I find this discussion to be very interesting and it provoked me to think about my own feelings concerning the matter. I think that E books would be a benefial addition to the classroom, as it provides students with another opportunity for reading. I think they could be a great tool to hook students interest and encourage them to want to read. Of course there isnt a replacement for the real thing, however it may be a strategic way to engage students and interest them. Students today are exposed to many different form of technology, so the incorporation of ebooks allows them to work with technology in a way that is familiar. I think they are also beneficial because it gives students access to books beyond those that are available in the classroom. :)
Katherine,

Education needs to be blend in with todays reality and prepare kids for their future. Therefore Ebooks should be part of the classroom of course :).

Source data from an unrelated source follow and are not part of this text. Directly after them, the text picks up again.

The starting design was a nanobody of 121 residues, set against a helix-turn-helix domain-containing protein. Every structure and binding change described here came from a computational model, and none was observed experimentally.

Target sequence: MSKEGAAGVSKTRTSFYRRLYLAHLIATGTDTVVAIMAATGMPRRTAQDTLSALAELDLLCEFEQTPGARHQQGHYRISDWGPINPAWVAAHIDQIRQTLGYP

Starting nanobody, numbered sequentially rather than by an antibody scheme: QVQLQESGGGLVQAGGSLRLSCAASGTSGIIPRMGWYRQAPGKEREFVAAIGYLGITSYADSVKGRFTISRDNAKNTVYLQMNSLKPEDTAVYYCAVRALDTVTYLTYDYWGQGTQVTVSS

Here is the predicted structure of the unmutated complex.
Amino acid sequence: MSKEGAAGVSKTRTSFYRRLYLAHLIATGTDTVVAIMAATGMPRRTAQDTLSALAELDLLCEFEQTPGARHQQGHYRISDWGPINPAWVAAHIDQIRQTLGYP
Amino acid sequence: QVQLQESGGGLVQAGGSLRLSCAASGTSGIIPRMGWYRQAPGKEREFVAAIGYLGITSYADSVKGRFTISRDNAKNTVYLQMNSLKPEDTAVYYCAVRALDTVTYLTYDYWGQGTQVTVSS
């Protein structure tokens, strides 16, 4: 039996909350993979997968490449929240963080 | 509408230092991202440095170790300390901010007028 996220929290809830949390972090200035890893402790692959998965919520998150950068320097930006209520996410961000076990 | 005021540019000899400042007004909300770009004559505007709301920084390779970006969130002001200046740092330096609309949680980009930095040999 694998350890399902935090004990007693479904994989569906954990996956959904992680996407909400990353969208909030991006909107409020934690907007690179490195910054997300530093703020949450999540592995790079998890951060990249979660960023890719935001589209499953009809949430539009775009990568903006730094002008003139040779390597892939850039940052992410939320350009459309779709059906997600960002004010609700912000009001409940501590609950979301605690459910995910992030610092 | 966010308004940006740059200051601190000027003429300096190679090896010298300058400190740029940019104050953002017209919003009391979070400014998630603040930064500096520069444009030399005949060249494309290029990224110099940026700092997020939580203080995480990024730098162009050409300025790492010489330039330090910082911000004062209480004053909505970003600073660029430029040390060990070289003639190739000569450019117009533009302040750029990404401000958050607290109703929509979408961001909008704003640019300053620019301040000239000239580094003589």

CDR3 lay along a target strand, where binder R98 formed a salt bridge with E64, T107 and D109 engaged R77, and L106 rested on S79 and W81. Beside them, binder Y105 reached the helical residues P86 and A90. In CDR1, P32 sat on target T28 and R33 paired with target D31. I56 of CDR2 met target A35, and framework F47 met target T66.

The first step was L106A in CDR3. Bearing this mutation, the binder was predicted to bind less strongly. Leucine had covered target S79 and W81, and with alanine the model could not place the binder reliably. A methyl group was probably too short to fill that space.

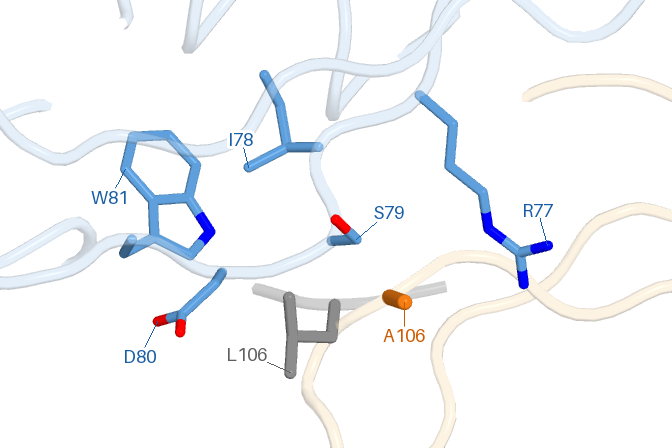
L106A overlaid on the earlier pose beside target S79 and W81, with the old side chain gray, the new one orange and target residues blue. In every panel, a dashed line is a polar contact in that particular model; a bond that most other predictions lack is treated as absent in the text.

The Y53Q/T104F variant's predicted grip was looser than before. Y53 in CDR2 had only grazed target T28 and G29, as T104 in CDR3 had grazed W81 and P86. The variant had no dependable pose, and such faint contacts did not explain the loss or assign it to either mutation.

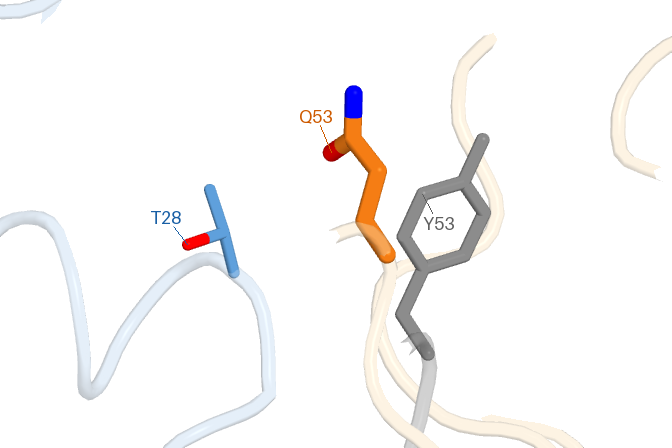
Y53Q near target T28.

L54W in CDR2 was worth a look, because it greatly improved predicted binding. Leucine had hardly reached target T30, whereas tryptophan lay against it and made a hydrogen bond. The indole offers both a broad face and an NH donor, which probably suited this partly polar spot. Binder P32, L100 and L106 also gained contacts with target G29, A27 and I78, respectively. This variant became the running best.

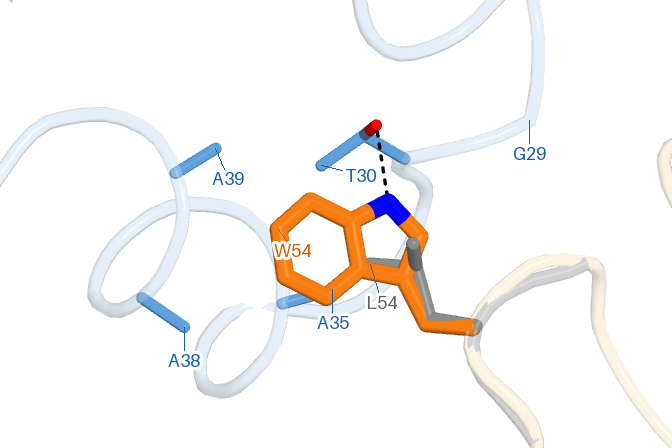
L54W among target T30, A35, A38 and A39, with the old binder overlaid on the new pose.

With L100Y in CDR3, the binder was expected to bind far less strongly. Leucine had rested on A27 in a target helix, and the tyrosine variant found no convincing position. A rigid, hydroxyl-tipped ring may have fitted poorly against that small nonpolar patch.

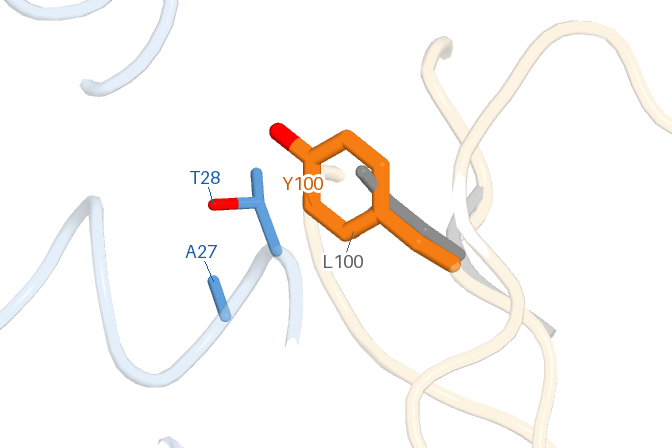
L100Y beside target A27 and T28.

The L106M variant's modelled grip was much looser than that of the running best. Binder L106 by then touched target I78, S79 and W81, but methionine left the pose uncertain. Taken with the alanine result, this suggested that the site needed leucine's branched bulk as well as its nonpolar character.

I guess its more a question of money than of necessity.
I personally use both ebooks and regular books in everything that I do. I love PowerPoint books. They are affordable and perfect as read alouds on the smartboard. I have hard copies of all the books that I use so that if an individual student wants to read the book, then he/she can. At times I have the books up on the computer for students to read if they so choose. My kids who are working on fluency can actually record on them and can play it back and hear him or herself reading and can use a rubric to rate how their own reading was. I always teach them using other examples before I have them rate their own readings, but it is a really neat tool.